_Material for this exercise_.
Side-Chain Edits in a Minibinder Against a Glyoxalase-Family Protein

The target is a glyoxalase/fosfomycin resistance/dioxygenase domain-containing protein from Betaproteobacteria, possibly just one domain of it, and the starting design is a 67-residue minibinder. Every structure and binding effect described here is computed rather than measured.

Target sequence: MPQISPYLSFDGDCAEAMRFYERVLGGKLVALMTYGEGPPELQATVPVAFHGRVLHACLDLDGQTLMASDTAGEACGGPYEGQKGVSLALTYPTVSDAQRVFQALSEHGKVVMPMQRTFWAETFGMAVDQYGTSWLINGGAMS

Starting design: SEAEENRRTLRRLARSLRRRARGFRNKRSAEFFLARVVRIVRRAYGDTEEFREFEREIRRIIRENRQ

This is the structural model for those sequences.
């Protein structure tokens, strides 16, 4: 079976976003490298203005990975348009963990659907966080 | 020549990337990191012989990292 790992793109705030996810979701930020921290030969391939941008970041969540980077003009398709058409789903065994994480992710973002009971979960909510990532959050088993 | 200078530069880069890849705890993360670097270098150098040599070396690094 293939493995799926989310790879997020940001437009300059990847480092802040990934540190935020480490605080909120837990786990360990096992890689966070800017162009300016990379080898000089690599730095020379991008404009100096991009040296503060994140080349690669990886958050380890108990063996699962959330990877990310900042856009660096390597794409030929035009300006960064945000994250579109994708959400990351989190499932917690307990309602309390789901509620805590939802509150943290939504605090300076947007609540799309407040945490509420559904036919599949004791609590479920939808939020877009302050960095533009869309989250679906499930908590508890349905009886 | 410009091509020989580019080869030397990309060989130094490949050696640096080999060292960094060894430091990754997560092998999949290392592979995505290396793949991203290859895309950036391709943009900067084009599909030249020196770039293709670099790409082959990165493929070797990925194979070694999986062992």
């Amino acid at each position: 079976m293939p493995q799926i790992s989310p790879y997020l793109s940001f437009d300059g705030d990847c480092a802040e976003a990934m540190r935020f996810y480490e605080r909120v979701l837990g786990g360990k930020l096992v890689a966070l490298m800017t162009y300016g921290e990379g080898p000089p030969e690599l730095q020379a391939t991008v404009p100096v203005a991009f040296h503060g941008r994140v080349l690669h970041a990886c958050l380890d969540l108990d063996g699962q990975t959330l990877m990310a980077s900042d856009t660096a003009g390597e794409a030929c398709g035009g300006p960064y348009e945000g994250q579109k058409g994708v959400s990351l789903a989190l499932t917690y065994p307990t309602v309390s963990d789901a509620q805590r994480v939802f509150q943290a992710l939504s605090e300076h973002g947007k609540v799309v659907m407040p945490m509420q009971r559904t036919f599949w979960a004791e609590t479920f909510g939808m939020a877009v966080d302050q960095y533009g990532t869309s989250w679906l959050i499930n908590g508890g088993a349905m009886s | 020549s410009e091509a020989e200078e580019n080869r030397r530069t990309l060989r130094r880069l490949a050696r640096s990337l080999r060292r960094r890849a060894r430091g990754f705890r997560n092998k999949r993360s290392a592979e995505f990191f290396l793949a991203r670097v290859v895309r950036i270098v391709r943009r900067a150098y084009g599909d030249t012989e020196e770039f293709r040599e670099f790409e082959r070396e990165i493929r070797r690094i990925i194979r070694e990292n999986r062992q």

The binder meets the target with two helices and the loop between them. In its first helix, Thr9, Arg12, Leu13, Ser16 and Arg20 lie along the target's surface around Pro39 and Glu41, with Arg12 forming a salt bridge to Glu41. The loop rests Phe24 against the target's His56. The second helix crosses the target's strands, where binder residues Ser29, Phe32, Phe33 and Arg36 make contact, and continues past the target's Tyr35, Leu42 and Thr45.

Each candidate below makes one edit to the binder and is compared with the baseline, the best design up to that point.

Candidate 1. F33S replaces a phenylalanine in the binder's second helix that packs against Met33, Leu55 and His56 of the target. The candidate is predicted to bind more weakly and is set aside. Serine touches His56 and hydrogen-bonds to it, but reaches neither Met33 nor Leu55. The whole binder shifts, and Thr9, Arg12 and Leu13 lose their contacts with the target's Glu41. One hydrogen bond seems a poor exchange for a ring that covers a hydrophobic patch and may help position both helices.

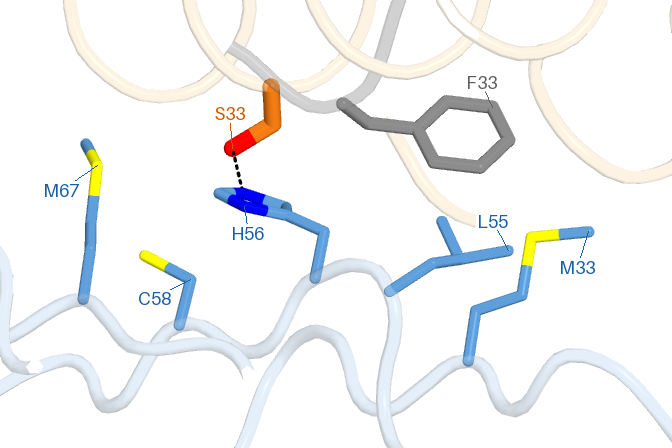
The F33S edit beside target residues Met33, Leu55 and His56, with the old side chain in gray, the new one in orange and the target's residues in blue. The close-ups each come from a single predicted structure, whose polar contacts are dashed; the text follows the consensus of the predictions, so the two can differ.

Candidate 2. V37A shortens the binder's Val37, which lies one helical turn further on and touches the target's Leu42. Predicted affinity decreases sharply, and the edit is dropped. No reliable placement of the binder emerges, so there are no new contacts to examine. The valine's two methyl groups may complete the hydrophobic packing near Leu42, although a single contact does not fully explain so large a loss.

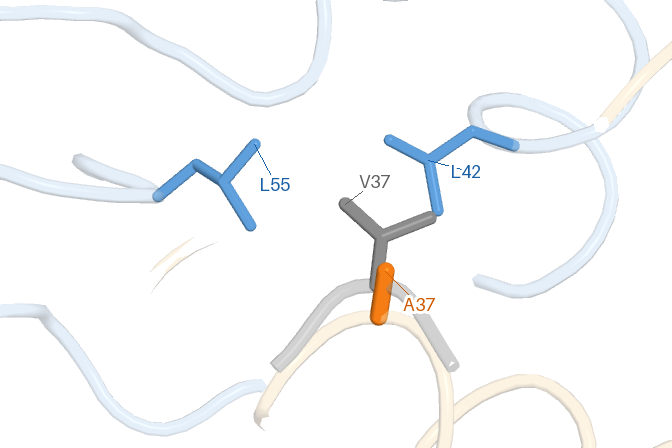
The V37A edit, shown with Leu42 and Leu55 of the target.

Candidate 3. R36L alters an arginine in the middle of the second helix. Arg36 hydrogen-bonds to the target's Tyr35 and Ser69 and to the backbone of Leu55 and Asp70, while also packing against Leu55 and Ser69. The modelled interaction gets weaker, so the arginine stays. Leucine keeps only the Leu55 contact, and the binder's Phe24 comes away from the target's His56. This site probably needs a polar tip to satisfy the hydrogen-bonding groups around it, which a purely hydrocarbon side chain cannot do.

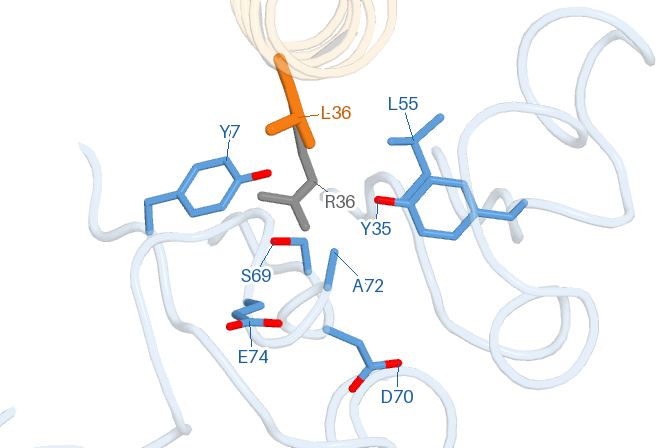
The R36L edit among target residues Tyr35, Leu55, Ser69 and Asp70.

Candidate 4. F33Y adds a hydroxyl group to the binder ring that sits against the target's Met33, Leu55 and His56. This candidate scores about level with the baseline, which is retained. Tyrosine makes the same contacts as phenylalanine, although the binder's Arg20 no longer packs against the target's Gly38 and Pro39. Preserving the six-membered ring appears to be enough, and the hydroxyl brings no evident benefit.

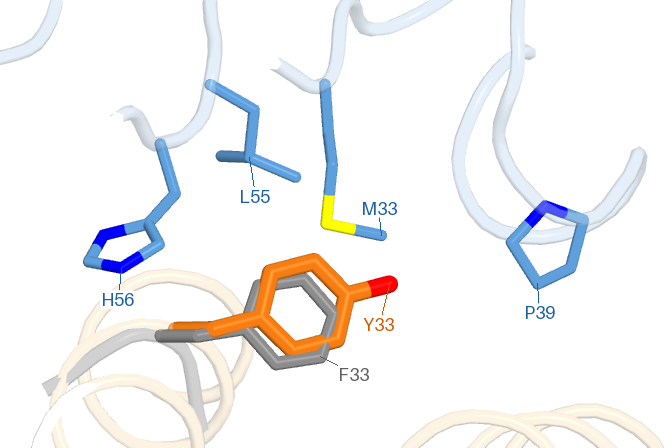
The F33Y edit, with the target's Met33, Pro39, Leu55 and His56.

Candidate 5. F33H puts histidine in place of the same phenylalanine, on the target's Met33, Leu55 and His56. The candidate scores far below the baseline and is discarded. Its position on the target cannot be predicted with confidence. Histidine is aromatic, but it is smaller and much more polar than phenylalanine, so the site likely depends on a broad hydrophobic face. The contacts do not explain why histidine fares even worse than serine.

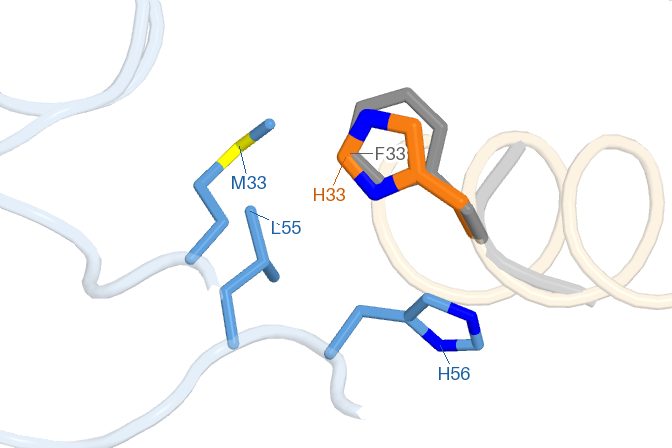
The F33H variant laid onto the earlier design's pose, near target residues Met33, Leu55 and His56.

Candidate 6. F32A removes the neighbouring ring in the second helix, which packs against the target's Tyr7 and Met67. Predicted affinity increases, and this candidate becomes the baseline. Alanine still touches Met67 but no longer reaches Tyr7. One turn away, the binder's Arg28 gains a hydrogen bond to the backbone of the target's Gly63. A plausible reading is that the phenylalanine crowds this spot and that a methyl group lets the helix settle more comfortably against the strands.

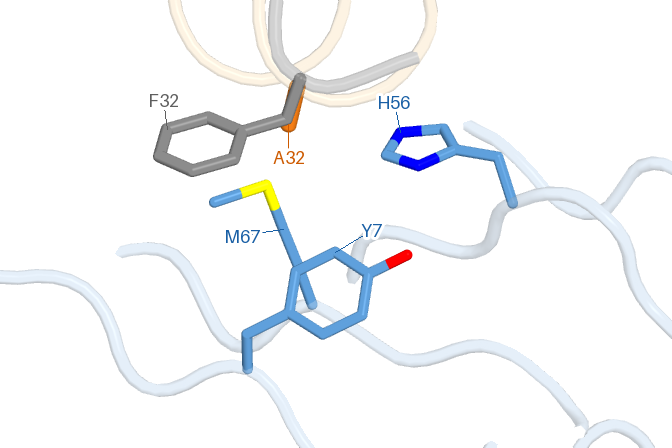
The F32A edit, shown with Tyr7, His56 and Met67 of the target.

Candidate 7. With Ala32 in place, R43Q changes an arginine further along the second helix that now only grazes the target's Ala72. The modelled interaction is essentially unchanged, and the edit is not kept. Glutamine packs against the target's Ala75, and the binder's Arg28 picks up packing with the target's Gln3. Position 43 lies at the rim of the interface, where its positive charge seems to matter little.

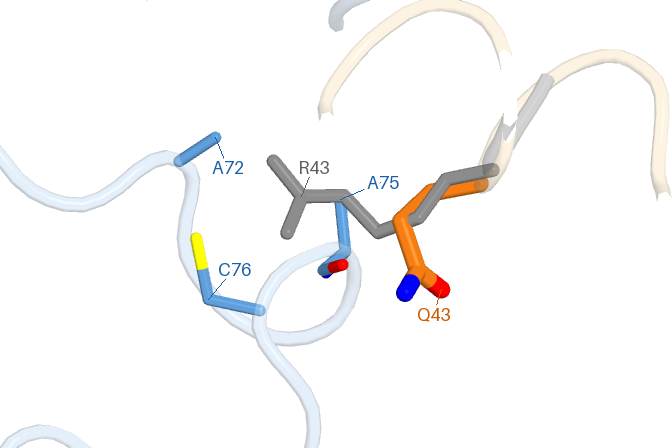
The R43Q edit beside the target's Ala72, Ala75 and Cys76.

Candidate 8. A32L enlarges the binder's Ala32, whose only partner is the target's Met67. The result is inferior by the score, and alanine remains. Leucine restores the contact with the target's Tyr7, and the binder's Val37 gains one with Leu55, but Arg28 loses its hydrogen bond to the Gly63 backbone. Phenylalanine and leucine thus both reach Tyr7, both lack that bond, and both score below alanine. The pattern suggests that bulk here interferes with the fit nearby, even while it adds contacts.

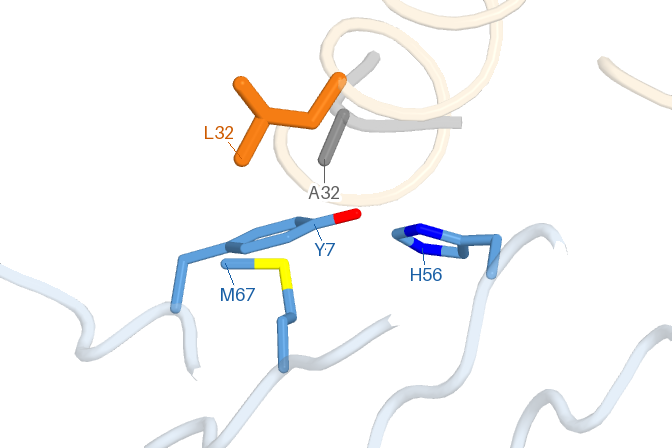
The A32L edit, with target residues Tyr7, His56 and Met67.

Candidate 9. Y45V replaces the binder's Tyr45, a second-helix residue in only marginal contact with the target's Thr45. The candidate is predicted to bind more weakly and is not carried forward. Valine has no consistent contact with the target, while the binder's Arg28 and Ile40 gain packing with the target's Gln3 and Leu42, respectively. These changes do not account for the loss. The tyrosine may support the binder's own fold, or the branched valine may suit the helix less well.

_Task brief_. Reproduce the records above exactly, from the first line to the line that holds "The target is", inclusive, and omit everything after it.

_Problem solution_.
Side-Chain Edits in a Minibinder Against a Glyoxalase-Family Protein

The target is a glyoxalase/fosfomycin resistance/dioxygenase domain-containing protein from Betaproteobacteria, possibly just one domain of it, and the starting design is a 67-residue minibinder. Every structure and binding effect described here is computed rather than measured.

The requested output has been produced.